La Gala IMPORTANTES celebra trayectorias ejemplares. Y está bien que así sea. Necesitamos referentes. Necesitamos ejemplos que inspiren, que demuestren que el talento y el compromiso tienen sentido. Pero necesitamos, al mismo tiempo, ampliar nuestra mirada. Entender que la categoría de “importante” no puede limitarse a quienes destacan por logros extraordinarios, sino que debe incluir a quienes sostienen lo ordinario con una dignidad extraordinaria.

Quizá el verdadero reto como comunidad sea construir una cultura donde cada persona se sienta reconocida en su valor intrínseco. Donde nadie tenga que convertirse en noticia trágica para ser visible. Donde el reconocimiento no sea excepcional, sino cotidiano.
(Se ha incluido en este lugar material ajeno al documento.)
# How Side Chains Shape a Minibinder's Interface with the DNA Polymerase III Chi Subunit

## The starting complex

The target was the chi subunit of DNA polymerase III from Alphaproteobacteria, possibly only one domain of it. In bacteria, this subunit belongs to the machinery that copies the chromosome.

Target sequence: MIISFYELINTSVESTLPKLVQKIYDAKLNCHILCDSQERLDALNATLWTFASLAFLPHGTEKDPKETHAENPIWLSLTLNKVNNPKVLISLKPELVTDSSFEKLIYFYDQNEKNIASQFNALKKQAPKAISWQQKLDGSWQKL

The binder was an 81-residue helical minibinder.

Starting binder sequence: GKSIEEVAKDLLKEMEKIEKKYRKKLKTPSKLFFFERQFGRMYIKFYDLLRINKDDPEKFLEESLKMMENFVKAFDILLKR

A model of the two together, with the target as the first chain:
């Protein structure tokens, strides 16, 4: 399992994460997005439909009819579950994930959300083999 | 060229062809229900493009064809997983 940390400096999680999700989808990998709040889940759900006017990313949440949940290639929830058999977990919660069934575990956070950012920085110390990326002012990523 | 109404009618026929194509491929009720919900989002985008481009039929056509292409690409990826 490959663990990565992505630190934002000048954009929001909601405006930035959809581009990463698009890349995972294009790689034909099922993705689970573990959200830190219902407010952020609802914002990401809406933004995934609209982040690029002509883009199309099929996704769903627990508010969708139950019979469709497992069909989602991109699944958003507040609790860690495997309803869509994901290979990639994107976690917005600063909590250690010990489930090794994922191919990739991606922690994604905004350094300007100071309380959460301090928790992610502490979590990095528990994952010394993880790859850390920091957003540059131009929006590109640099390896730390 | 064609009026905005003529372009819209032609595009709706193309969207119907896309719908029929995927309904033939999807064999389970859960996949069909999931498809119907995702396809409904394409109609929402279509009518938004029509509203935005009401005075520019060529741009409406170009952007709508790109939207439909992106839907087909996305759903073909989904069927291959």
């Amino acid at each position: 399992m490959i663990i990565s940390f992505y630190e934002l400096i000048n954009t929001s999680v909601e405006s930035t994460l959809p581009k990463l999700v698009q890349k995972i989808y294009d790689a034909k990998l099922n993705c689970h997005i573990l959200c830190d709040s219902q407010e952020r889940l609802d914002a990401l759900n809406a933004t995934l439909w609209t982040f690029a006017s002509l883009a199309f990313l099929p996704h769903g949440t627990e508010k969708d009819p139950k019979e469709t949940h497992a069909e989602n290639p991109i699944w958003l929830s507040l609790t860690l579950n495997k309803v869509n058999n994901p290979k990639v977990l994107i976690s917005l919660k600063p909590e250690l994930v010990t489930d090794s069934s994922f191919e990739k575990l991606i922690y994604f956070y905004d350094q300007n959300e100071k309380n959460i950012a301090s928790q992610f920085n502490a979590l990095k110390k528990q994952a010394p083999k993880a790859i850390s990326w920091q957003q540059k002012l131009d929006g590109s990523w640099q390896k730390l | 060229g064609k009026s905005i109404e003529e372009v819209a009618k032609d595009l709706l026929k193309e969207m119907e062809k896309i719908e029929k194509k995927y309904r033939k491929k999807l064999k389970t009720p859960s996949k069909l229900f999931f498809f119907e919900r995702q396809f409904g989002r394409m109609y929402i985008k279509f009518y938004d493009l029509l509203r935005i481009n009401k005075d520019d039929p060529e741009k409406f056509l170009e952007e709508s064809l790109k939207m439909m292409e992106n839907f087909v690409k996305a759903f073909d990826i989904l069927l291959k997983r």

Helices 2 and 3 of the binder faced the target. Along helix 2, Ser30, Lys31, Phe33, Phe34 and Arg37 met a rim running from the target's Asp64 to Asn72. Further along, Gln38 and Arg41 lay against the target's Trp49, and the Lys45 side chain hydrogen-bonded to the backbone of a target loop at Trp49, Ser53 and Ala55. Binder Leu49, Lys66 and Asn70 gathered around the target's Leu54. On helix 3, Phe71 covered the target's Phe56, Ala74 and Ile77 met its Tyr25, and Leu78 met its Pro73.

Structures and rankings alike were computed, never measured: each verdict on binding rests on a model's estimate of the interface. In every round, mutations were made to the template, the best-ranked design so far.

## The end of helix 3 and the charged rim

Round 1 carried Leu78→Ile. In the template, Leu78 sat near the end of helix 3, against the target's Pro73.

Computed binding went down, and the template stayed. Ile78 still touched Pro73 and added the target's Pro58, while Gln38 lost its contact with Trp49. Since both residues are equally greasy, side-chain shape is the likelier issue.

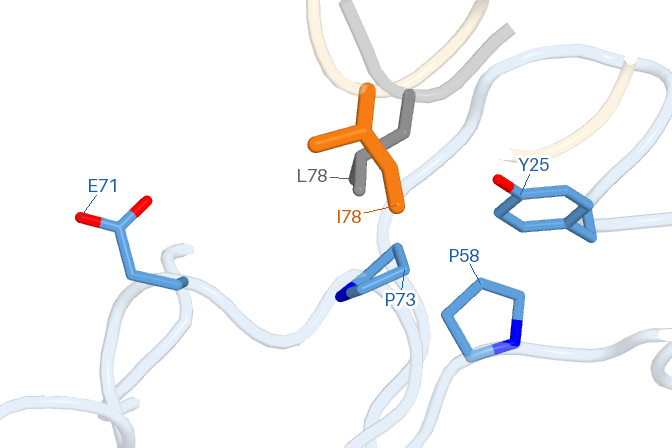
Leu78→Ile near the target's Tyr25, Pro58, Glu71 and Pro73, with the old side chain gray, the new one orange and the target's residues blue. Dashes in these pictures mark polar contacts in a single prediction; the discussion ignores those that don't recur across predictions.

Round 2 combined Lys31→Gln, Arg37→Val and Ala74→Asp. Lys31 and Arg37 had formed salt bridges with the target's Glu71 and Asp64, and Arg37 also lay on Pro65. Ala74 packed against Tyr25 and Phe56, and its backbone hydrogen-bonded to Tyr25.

Celebremos, por tanto, con alegría sincera a quienes este jueves recibirán su merecido aplauso. Pero hagámoslo también con conciencia. Recordando que una sociedad madura no solo premia el mérito, sino que protege la dignidad. Que no solo distingue la excelencia, sino que cuida la vulnerabilidad.

Porque, en realidad, una comunidad fuerte no es la que tiene más IMPORTANTES sobre el escenario, sino la que es capaz de reconocer como IMPORTANTES a todas las personas que la hacen posible.

Y de eso, en el fondo, depende el tipo de sociedad que queremos ser.